Birthday Leaves

$\text{ the rule of the sum of natural numbers will work here.}$

$\color{#BA33D6}n o w,$ $\color{#BA33D6} \frac{n(n+1)}{2}=276$

$\color{#302B94}o r,$ $\color{#302B94} n^2+n=552$

$\color{#20A900} o r,$ $\color{#20A900}n^2+n-552=0$

$\color{#EC7300}o r,$ $\color{#EC7300}(n-23)(n+24)=0$ ....................[middle term]

$\color{#D61F06}or,$ $\color{#D61F06}n=23$ .............................[n can not be negative]

Let us consider this a series starting with 1, going to n terms. Where the sum of n terms is 276

This is the sum of natural numbers. According to the rules of progressions, the sum of natural numbers are $\frac{n(n+1)} {2}$

Therefore $\frac{n(n+1)} {2} = 276$ or $n^{2} + n - 552 = 0$ Factoring, we get $(n-23) (n+24) = 0$ or $n = 23 / n = -24$ But since 'n' can't be a negative number,

$\boxed{n=23}$

On the 23rd.

276 = 1 + 2 + 3 + 4 + 5 + 6 + 7 + 8 + 9 + 10 + 11 + 12 + 13 + 14 + 15 + 16 + 17 + 18 + 19 + 20 + 21 + 22 + 23.

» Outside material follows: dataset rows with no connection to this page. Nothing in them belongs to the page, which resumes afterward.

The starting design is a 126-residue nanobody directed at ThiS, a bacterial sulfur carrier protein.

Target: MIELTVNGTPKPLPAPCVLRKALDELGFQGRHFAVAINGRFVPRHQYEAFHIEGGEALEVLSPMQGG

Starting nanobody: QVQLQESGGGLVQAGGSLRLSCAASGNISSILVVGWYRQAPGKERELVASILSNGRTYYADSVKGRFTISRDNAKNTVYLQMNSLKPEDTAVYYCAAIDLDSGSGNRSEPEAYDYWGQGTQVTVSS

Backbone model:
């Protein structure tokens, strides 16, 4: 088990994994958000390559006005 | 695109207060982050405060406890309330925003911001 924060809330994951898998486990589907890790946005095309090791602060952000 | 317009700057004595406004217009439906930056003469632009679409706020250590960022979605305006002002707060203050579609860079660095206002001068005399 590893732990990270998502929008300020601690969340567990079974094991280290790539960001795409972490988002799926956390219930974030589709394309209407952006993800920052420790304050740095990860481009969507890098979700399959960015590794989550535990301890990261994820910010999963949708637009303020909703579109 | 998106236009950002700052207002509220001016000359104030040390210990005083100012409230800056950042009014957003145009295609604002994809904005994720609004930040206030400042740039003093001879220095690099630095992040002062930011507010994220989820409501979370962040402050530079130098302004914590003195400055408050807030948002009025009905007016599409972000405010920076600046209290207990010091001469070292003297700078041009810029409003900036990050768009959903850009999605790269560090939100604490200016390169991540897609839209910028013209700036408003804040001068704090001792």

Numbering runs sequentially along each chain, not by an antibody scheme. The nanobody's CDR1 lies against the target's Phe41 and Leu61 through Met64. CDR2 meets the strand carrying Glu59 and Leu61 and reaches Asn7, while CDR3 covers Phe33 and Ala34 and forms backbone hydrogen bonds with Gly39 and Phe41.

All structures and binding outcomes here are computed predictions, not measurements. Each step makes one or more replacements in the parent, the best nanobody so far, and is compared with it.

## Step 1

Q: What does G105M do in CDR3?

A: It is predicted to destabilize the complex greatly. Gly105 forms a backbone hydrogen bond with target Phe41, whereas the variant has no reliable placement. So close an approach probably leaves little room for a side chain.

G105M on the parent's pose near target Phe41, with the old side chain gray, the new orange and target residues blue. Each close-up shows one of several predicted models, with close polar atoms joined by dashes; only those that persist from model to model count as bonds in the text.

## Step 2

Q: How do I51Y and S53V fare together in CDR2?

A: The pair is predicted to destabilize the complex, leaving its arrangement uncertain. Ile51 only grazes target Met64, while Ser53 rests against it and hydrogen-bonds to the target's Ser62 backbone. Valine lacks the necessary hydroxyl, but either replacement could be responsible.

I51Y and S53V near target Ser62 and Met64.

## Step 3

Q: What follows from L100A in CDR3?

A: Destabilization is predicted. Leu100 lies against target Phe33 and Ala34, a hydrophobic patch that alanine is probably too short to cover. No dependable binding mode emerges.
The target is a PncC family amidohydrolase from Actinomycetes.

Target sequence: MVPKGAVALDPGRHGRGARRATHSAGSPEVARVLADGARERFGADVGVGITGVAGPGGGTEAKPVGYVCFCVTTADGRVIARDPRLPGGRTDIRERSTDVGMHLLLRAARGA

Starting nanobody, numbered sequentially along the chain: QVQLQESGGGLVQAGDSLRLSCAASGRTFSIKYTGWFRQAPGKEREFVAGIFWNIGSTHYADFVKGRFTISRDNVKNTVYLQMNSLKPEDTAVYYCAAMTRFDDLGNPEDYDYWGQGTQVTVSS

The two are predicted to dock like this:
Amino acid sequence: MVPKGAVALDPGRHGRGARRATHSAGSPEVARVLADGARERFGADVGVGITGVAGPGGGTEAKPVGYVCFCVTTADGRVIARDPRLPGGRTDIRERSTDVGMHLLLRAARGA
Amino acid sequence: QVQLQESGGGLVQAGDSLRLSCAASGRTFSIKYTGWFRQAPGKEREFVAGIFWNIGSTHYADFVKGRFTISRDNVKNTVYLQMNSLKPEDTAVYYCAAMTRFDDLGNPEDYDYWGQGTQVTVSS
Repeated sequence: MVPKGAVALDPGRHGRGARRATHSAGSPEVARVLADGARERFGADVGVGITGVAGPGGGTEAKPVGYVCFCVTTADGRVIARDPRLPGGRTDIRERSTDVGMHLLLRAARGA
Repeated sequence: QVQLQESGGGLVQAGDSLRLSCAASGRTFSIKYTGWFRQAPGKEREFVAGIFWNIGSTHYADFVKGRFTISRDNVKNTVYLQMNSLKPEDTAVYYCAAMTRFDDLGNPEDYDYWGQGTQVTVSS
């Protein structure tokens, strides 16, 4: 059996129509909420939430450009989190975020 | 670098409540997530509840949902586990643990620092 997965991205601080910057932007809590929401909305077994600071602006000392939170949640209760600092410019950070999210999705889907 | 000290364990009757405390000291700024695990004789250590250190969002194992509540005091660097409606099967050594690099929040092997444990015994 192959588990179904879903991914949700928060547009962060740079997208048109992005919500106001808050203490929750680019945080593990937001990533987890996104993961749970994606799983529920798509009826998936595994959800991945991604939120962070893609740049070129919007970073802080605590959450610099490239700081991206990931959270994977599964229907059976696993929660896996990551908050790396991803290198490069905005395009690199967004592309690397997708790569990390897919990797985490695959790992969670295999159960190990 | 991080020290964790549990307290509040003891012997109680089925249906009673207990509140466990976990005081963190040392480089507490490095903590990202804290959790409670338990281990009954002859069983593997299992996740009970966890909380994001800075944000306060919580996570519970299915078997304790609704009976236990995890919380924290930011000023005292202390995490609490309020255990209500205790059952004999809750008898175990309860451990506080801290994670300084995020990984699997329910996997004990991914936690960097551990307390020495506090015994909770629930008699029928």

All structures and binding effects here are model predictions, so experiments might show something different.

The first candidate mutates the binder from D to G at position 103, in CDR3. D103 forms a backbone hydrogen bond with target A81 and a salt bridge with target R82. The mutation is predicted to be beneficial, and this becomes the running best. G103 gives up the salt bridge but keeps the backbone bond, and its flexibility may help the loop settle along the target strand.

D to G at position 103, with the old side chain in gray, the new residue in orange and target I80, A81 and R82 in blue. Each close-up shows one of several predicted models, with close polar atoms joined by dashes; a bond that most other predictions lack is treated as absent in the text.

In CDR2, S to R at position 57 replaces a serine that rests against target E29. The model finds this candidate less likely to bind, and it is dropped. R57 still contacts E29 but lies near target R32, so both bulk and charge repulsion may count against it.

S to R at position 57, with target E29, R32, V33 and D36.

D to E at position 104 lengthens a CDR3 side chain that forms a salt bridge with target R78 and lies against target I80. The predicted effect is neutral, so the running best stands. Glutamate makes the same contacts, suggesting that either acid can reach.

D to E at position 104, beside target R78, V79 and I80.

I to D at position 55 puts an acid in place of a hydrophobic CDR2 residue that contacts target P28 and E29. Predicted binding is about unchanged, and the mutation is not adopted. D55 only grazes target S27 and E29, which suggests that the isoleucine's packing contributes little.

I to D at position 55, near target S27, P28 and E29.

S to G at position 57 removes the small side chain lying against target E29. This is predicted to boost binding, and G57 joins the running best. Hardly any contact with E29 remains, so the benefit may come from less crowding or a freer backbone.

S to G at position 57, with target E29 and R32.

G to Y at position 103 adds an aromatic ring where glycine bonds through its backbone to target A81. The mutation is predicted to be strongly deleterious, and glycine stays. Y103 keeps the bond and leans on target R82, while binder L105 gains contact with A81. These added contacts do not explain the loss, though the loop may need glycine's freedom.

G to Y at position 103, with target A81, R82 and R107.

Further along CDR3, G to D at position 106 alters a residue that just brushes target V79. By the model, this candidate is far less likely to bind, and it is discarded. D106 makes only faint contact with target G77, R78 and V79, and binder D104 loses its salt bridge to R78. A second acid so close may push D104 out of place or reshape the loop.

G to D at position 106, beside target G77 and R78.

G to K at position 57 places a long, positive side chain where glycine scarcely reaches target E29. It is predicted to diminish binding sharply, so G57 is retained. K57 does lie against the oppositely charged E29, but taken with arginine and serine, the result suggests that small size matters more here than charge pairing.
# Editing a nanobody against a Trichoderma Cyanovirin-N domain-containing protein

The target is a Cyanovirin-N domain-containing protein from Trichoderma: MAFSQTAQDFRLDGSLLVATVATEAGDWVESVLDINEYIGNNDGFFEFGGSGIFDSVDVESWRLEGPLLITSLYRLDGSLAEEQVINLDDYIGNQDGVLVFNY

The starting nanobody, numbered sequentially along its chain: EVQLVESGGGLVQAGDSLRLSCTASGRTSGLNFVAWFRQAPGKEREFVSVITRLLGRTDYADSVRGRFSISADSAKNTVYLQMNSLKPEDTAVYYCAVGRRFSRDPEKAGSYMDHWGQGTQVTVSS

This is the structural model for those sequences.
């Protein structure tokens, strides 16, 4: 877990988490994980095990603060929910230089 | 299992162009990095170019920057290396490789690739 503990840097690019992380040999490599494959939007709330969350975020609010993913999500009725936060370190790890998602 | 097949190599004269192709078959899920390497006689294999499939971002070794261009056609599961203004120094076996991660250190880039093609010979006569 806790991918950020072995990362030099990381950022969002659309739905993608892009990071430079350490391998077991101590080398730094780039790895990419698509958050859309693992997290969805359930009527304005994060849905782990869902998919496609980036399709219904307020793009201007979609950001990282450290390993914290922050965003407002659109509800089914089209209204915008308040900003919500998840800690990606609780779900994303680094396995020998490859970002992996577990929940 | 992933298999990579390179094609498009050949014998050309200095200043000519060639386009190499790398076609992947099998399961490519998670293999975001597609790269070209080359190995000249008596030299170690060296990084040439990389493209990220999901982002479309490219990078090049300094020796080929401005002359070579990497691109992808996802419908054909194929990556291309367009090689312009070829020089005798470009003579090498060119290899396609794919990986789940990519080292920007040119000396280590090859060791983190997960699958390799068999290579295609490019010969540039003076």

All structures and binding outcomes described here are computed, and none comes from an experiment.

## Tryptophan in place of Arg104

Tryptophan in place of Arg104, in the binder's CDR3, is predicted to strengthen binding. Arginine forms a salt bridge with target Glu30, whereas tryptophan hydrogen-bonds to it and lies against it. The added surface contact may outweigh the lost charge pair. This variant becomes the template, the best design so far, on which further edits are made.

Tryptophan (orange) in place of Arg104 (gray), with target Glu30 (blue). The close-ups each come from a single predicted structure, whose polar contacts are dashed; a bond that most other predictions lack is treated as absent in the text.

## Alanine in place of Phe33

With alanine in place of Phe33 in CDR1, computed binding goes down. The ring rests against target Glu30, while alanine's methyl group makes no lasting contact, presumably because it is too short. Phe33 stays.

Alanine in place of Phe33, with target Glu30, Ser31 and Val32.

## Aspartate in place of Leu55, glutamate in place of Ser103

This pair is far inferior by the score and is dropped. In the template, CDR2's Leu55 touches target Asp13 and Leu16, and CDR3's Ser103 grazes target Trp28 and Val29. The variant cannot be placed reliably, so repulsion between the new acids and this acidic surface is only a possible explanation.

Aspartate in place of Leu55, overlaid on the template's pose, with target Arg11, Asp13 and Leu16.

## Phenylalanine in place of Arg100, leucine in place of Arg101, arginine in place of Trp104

Just use the listing method :P

AS the series is 1, 2, 3, ... n

and 1 + 2 + 3 + ... + n = 276

sum = n(n + 1)/2 = 276 or n² + n = 552 or n² + n – 522 = 0

(n – 23)(n + 24) = 0 taking + ve value n = 23

Let up solve this using AP. Here,1,2,3,4,5......... a=1(first term) d=1(common difference) Sn=276(sum of all terms) n=?

Sn=n/2 [2a+(n-1)d] =n/2 [2+n-1] =n/2*[n+1] = n^+n/2=276 = n^2 + n = 552 =n^2+ n - 552=0 Therefore, n^2+n-552=0

On solving the above quadratic equation we get n= -24 or 23 As n can't be negative Hence.n=23 So birthday falls on 23rd of the month.